The structure of the book remains familiar. Similar to the original eight-unit organisation in previous editions, the first four units are preparatory and cover: 1) An Approach to Academic Writing; 2) General-Specific and Specific-General Texts; 3) Problem, Process, and Solution; and 4) Data Commentary. The next four units focus on developing academic writing skills: 5) Writing Summaries; 6) Writing Critiques, with an expanded section on book reviews; 7) Constructing a Research Paper l; and 8) Constructing a Research Paper II. The appendixes have slight variations: Appendix One (The Grammar of Definitions), Appendix Two (Articles in Academic Writing), and Appendix Three (Academic English and Latin Phrases).

Academic Writing for Graduates continues to map typical rhetorical moves and compare authentic texts across discipline models using new themes and updated tables. Some of the engaging topics highlight the trend toward scientific texts and include acoustics, fog harvesting, counterfeit money detection by intrinsic fluorescence lifetime, and the increasing dominance of teams in production of knowledge, among others. These newer scientific texts have not replaced classic favourites such as the general-specific texts on road rage, procrastination, and theories of humour. The test-retest data in Chapter Four is still there, too. Updated tables demonstrate the frequency of appearance of individual moves and interdisciplinary differences, in addition to common fixed phrase expressions and the number of hits on Google Scholar as of May 2012. The updated tables endorse identified moves in academic writing and validate the in-depth analysis of various academic genres with current research.

One special feature is the focus on part-genres such as problem-solutions, methods and discussions sections, and genres covered in the book review and research paper sections. As in previous editions, each sentence is labelled in model texts and followed by focus questions so students can analyse and discuss each text as a class, a small group, or self-access. Student papers from the MICUSP are highlighted as authentic examples alongside published research. These features enhance the practicality of the book as a useful genre reference for academic writing skills.

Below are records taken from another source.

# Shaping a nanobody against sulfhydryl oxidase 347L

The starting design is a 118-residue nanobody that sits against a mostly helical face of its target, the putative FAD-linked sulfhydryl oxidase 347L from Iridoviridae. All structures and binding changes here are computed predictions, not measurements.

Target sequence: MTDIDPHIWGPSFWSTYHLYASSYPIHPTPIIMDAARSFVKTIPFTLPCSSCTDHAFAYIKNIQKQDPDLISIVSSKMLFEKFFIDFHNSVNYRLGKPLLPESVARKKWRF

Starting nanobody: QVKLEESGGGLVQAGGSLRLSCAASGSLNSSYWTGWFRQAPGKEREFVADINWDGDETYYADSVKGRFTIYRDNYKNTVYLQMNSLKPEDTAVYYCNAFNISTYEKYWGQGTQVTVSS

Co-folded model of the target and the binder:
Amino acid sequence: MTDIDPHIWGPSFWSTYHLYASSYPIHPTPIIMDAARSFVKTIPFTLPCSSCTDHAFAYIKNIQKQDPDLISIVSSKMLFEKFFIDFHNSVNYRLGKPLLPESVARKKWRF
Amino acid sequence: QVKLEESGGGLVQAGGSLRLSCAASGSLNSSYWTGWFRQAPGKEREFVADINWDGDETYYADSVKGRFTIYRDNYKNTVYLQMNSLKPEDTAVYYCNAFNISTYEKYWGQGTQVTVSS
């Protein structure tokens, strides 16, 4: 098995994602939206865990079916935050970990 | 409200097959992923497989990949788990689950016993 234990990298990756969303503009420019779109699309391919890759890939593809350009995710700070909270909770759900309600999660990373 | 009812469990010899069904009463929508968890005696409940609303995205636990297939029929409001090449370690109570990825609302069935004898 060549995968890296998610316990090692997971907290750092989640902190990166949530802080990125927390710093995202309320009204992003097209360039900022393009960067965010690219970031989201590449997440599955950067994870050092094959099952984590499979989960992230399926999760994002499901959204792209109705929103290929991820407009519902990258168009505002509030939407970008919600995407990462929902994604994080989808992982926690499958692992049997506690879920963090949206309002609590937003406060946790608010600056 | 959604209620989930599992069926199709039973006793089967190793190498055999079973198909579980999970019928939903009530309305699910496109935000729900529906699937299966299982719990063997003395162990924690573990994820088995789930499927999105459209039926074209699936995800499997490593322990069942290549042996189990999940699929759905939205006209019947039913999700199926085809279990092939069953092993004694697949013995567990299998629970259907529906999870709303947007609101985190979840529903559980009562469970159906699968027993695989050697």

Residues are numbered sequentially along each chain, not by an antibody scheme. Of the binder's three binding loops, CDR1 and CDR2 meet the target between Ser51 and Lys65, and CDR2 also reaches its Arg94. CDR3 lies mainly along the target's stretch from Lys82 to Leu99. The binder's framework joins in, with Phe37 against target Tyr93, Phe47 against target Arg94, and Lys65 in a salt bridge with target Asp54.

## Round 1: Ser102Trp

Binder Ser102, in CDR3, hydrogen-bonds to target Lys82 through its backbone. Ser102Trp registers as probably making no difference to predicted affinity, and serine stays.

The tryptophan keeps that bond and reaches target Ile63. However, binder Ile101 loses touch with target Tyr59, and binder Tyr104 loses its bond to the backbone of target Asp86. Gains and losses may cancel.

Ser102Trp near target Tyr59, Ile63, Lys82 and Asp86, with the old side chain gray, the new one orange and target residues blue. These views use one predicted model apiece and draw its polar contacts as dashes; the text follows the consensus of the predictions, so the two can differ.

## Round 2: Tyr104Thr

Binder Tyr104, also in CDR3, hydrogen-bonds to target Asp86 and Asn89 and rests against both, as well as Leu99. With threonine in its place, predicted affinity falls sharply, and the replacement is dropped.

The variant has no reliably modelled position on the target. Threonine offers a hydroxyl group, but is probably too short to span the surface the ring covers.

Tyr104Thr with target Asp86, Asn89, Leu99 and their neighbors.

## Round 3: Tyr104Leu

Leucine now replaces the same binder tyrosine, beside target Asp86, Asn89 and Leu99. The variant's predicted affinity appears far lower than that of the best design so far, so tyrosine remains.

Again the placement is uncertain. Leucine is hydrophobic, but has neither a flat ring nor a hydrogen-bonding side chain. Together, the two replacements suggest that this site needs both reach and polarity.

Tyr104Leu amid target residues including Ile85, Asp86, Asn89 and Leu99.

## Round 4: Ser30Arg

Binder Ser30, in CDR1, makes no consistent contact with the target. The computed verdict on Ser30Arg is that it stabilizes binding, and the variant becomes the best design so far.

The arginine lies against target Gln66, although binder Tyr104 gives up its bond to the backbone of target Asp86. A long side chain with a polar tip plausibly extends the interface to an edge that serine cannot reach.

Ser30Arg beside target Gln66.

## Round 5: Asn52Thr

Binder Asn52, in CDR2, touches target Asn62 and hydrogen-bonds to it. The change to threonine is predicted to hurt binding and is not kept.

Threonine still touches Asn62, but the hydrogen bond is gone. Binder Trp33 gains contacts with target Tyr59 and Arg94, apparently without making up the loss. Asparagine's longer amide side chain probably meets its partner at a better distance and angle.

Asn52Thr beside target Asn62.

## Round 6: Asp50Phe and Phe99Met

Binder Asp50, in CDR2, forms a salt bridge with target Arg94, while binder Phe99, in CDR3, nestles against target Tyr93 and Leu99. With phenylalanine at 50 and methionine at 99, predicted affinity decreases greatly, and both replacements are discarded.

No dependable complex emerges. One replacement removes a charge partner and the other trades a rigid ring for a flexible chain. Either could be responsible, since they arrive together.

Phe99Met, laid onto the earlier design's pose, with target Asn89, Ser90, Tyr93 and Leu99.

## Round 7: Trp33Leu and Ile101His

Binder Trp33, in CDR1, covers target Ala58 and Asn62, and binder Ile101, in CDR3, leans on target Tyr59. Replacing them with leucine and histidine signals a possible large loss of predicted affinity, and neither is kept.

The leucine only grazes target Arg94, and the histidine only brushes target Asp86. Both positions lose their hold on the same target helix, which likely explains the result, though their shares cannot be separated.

Another valued and appreciated feature of this enhanced edition is the focus on “positioning” right from the beginning. The authors describe positioning as “the means by which you create in writing a credible image as a competent member of your chosen discipline” (p. 1). The index lists 17 other references to positioning in this edition, as opposed to the second edition with only five references, clearly an indication of the increasing significance of positioning in academic writing. Positioning is often an area that international students overlook because of the focus on vocabulary, grammar, and referencing. Positioning may also be less frequently addressed in academic writing due to lack of familiarity with the concept and lack of credible resources. This edition offers exercises and advice on concluding a commentary by positioning one’s self as “knowledgeable and capable” (p. 172), certainly an advantage to any student, educator, or researcher.

Swales and Feak claim their book “remains a work in progress” (p. 192) and hint that the fourth edition may be released before the end of the decade. In an age of internationalisation and English language education, the marketing of academic writing books often promises much but actually delivers little. Nonetheless, these two authors have a highly regarded reputation for pioneering the field, charting the domain, and conquering the territory. Each consecutive edition is a cultural artefact highlighting fluidity in the changing scene of academic research, discipline trends, and the role of higher education in society. It is a pleasure to highly recommend the third edition of Academic Writing for Graduate Students as a “knowledgeable and capable” guide in the field of academic writing.


Dr. Sally Ashton-Hay lectures in academic skills development, Division of Teaching and Learning, at Southern Cross University in Australia. She was honored to attend Christine Feak’s presentation “Best Practices in Academic Writing” at Anadolu University Conference in Eskiṣehir, Turkey in 2005.